* Exercise directions *
In the records below, the lines between the one holding "## Mutant 1: positions 56 and 102" and the one holding "Side-chain edits in", inclusive, are to be transcribed exactly; no pictures are to be included.

*** Material provided ***

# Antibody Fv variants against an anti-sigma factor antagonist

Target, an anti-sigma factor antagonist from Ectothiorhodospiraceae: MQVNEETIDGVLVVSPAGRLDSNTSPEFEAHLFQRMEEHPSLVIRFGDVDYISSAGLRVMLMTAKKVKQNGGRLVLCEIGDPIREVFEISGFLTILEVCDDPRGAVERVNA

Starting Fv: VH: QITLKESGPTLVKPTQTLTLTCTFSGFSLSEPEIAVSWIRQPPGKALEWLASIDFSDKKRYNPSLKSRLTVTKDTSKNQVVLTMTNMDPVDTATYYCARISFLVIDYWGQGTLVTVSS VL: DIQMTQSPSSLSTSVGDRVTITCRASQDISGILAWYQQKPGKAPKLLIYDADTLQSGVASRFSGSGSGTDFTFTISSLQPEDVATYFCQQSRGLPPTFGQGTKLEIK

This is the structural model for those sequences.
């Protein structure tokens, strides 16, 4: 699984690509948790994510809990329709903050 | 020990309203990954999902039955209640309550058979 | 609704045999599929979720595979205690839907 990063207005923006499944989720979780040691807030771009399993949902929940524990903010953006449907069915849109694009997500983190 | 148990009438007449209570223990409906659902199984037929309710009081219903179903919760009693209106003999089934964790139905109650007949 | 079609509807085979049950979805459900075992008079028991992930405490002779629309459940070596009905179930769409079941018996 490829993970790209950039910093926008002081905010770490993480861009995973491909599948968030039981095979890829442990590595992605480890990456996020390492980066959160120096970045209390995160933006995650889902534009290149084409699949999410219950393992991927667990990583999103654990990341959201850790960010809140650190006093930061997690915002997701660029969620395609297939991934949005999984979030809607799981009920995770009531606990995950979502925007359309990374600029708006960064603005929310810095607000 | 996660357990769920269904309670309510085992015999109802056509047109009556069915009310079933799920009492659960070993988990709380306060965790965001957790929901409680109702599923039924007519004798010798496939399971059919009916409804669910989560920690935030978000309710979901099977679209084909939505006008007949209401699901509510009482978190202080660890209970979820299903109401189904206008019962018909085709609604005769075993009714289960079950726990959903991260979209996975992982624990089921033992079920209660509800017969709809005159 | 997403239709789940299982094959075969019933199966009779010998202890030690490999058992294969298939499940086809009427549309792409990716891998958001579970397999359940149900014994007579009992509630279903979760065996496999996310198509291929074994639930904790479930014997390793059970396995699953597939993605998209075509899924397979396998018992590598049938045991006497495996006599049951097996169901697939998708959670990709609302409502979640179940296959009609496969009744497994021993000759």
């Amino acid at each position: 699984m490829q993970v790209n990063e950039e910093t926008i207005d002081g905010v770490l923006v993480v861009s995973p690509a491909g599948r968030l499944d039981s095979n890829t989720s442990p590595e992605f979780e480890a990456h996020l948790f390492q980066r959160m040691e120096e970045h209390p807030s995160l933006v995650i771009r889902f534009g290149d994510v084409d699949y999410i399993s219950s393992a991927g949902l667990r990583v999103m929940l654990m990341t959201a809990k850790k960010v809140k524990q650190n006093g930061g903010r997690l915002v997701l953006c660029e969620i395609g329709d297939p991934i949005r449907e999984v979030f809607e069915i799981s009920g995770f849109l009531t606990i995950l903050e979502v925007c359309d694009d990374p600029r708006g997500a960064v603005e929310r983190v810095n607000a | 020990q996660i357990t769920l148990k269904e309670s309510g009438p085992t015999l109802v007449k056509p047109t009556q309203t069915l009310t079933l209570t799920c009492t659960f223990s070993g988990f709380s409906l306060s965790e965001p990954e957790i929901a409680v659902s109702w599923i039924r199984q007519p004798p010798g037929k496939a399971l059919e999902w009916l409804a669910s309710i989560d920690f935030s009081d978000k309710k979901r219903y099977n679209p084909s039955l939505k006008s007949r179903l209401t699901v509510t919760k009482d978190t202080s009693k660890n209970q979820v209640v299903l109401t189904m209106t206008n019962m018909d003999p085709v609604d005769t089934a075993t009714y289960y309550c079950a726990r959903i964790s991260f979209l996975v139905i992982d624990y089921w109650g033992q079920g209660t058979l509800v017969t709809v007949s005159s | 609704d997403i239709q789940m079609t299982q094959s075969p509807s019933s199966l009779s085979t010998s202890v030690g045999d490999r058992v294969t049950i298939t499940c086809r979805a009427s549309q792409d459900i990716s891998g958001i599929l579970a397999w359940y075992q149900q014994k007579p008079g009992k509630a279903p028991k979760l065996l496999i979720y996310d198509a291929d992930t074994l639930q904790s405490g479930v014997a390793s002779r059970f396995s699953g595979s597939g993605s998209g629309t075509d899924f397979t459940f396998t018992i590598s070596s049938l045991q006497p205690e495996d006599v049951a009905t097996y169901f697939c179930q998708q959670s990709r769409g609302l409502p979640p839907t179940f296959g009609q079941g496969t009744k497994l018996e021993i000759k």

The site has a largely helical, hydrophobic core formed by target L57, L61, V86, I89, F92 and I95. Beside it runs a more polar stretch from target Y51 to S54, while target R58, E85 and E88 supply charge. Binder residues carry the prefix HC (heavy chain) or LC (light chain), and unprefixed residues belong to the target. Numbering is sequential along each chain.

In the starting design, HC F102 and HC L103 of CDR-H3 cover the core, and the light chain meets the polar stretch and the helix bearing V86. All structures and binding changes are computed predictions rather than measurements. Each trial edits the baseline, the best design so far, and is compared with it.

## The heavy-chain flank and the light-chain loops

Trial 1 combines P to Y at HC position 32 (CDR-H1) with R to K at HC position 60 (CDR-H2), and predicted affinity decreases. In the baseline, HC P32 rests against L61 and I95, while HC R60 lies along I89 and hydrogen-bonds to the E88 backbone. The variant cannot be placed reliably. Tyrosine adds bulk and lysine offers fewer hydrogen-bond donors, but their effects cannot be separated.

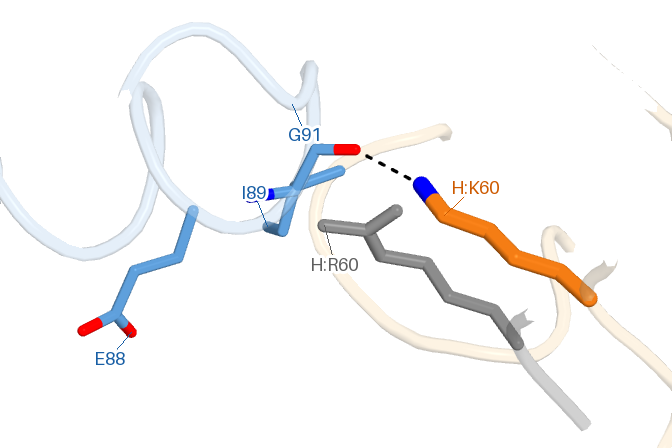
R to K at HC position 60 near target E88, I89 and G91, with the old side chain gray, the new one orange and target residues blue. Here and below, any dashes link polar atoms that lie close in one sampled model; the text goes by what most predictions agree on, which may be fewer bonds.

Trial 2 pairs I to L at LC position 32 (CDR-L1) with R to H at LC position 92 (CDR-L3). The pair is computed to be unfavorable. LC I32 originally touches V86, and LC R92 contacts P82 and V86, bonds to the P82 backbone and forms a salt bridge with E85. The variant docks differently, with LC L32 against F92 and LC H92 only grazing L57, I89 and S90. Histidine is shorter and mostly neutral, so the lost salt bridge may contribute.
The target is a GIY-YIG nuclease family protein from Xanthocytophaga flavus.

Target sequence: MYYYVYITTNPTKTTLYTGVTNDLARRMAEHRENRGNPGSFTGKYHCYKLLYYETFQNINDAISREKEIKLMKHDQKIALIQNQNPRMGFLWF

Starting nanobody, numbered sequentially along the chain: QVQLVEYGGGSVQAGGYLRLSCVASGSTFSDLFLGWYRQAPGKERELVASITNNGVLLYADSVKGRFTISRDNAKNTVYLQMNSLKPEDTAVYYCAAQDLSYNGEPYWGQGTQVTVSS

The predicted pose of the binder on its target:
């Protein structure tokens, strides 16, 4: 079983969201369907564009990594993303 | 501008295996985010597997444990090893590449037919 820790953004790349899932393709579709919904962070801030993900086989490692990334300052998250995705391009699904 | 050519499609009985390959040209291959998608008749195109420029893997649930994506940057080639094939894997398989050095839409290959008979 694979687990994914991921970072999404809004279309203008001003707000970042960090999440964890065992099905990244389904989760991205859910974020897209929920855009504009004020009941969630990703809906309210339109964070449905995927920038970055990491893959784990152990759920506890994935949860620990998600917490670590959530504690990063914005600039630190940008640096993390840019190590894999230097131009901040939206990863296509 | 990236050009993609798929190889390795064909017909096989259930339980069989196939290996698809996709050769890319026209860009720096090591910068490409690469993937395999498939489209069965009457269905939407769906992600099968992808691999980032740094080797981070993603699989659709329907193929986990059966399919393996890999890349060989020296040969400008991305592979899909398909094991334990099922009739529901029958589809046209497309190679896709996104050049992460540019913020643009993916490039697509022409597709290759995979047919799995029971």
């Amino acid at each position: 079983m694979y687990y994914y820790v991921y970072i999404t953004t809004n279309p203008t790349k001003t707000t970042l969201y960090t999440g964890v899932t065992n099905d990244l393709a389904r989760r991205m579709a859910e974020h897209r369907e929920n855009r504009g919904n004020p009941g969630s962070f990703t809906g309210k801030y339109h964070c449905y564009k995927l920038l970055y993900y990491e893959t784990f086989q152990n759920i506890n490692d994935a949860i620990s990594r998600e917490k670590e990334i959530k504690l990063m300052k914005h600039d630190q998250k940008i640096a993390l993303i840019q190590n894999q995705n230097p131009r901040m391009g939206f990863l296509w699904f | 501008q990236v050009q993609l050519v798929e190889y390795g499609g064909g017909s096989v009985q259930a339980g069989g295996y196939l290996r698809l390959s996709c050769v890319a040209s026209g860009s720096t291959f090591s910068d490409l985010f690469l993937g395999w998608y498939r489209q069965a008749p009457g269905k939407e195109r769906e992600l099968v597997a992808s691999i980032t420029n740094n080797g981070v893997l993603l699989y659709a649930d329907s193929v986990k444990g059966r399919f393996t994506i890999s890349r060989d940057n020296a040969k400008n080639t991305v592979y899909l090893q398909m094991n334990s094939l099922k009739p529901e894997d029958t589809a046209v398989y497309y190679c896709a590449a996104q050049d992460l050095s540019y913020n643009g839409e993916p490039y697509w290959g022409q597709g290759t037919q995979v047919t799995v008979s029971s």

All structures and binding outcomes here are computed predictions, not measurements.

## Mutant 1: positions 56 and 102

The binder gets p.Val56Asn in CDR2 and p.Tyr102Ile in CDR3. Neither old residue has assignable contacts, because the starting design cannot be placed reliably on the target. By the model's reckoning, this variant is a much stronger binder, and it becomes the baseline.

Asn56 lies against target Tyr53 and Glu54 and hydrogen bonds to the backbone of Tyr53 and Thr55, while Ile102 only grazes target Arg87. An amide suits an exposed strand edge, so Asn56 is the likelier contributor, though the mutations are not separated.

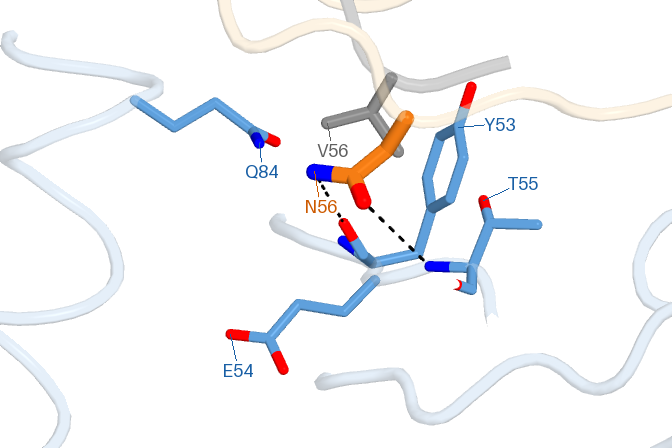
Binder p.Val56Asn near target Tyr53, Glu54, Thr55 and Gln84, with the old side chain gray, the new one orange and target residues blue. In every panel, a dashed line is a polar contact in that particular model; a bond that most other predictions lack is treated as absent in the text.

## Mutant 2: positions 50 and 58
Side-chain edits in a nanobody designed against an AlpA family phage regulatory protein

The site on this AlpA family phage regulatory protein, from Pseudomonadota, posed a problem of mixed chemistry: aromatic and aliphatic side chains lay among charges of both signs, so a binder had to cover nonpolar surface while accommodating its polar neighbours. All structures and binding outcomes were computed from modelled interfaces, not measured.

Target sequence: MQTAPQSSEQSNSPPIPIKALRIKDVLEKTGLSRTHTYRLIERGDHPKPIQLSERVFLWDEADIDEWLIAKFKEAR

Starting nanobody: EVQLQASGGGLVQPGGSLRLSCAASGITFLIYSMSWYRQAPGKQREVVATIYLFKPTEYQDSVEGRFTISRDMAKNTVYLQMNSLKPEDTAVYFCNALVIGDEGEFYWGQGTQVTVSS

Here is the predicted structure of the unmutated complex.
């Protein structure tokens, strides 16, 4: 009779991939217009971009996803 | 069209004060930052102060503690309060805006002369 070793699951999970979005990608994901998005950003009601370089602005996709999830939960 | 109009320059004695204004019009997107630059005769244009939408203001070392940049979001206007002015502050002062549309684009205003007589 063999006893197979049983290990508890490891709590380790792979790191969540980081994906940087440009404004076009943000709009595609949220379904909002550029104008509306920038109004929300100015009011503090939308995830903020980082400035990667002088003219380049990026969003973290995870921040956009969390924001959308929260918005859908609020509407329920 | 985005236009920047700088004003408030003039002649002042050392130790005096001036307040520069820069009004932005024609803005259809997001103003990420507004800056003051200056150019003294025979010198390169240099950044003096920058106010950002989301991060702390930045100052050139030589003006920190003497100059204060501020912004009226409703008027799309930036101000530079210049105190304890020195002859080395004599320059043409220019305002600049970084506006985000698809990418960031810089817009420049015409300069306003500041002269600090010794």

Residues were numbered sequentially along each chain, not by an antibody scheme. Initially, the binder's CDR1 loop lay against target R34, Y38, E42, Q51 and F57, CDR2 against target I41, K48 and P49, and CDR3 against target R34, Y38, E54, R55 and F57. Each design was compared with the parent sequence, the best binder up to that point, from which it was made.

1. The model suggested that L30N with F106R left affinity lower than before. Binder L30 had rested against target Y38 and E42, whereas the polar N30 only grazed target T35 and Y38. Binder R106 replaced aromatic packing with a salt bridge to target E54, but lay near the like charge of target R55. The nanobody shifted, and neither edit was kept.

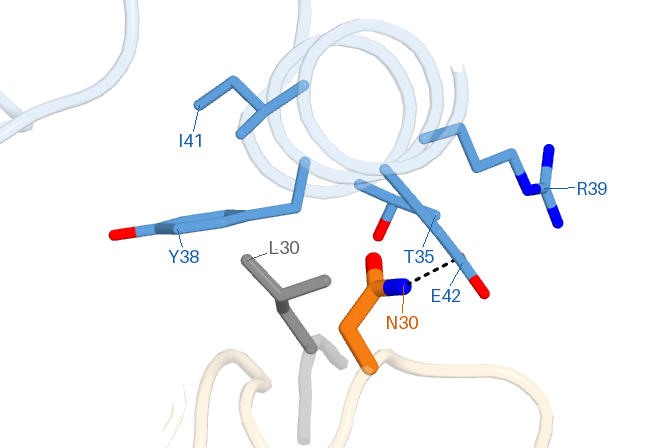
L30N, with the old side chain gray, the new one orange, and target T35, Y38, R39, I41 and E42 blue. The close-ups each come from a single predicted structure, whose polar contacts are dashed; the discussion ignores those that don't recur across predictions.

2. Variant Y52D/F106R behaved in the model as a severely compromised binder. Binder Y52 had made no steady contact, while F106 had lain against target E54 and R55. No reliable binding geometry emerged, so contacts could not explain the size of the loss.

*** End of Material provided ***

* Response for this exercise *
## Mutant 1: positions 56 and 102

The binder gets p.Val56Asn in CDR2 and p.Tyr102Ile in CDR3. Neither old residue has assignable contacts, because the starting design cannot be placed reliably on the target. By the model's reckoning, this variant is a much stronger binder, and it becomes the baseline.

Asn56 lies against target Tyr53 and Glu54 and hydrogen bonds to the backbone of Tyr53 and Thr55, while Ile102 only grazes target Arg87. An amide suits an exposed strand edge, so Asn56 is the likelier contributor, though the mutations are not separated.

Binder p.Val56Asn near target Tyr53, Glu54, Thr55 and Gln84, with the old side chain gray, the new one orange and target residues blue. In every panel, a dashed line is a polar contact in that particular model; a bond that most other predictions lack is treated as absent in the text.

## Mutant 2: positions 50 and 58
Side-chain edits in a nanobody designed against an AlpA family phage regulatory protein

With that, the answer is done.